Никогда — ни до, ни после — не видел Мишутка маму такой испуганной. Эта незнакомая мама рассказала ему страшную сказку про злых профессоров (страшное слово), которые хотят пробраться в сказочный мир, но сами этого сделать не могут и поэтому ищут по всей Земле детей-проводников, забирают их в свои подземные лаборатории (страшное слово), опутывают там проводами, исследуют приборами (много страшных слов), делают целыми днями уколы (самое страшное слово!), чтобы выведать у них все про сказочный мир и самим туда попасть. Поэтому Мишутка должен поскорее забыть о сказочном мире, никогда туда больше не ходить и никому никогда о нем не рассказывать, иначе злые профессора, у которых по всей Земле есть тайные глаза и уши, его обязательно выследят, навсегда утащат в свои глубокие подземелья и заколют там уколами. На этом месте мама прижала Мишутку к груди и заплакала. И тогда, ощущая на своих щеках горячие капли маминых слез, он с ужасом поверил, что все будет именно так, как она рассказала. Он не возвращался больше в свой сказочный мир, сколько брат Петя его ни упрашивал, зато злых профессоров вспоминал часто и даже видел их по ночам во сне: в белых халатах, в черных очках, со спутанными проводами вместо волос и со шприцами вместо пальцев.

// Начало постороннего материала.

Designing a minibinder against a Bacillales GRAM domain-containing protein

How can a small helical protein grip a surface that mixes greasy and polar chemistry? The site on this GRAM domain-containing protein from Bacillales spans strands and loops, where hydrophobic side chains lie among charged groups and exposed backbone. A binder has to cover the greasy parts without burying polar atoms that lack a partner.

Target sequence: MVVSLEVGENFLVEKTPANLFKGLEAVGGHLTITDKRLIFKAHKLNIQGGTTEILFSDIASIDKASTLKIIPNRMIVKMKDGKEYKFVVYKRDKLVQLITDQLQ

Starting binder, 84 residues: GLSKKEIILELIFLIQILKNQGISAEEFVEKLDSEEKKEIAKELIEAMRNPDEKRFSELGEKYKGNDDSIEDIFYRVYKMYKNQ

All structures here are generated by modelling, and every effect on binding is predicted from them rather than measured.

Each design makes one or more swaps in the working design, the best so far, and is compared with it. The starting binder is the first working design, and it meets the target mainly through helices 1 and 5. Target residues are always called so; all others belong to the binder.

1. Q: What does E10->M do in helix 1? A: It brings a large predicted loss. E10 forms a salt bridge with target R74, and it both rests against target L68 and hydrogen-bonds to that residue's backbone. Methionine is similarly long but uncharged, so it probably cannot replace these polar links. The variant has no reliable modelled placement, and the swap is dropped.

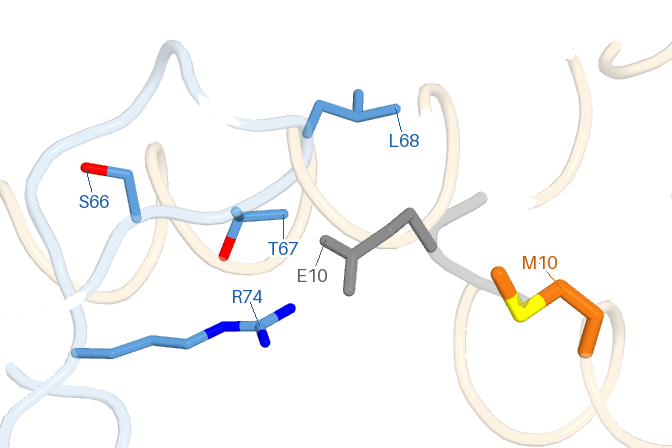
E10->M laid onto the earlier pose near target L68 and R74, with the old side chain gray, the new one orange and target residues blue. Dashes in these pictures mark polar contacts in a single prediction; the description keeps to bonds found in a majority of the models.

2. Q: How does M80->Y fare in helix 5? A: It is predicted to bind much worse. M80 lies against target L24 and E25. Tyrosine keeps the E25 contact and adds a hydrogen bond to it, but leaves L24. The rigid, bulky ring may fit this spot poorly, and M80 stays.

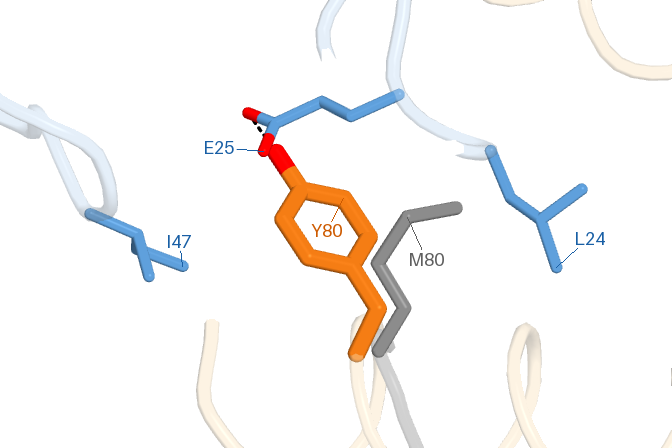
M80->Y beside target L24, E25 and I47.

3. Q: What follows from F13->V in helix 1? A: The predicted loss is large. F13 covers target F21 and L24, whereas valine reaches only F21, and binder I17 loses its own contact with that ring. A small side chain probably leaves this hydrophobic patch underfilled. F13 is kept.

Сейчас он знал, что его перепуганная мать была не так уж далека от истины: современные ученые являлись настоящими фанатиками своего дела, подлинными апологетами науки, а на переднем крае этой науки уже не одно столетие стояла проблема параллельных миров и способов проникновения в них, что дано было пока только неведомым Проводникам. Никто этих Проводников в глаза не видел, но слухи о них ходили в народе самые невероятные.

Итак, новых необычных способностей ребенок не обнаруживал, старые тоже больше никак не проявлялись; время шло, и родители постепенно успокоились, уверив себя в том, что с возрастом все прошло само собой, как проходит детская болезнь ветрянка. Но взрослый сегодняшний Михаил знал, что родители ошибались, потому что талант, как выяснилось, в отличие от ветрянки не поддается излечению, а настоящий дар не может ни с того ни с сего исчезнуть, как не может исчезнуть из груди человека вложенное туда при рождении сердце. Он всю жизнь ощущал в себе эту роковую пугающую силу — таинственный дар Проводника, чувствовал в глубинах своего существа ее постоянный рост, слышал в себе ее древний, как шорох прибоя, сладкий и властный зов, а став старше, задыхался в бредовых приливах, не находящих себе выхода из плена запуганного взрослыми сознания. Михаил боялся своего дара, относясь к нему как к врожденному недугу, и никогда даже не пробовал им пользоваться.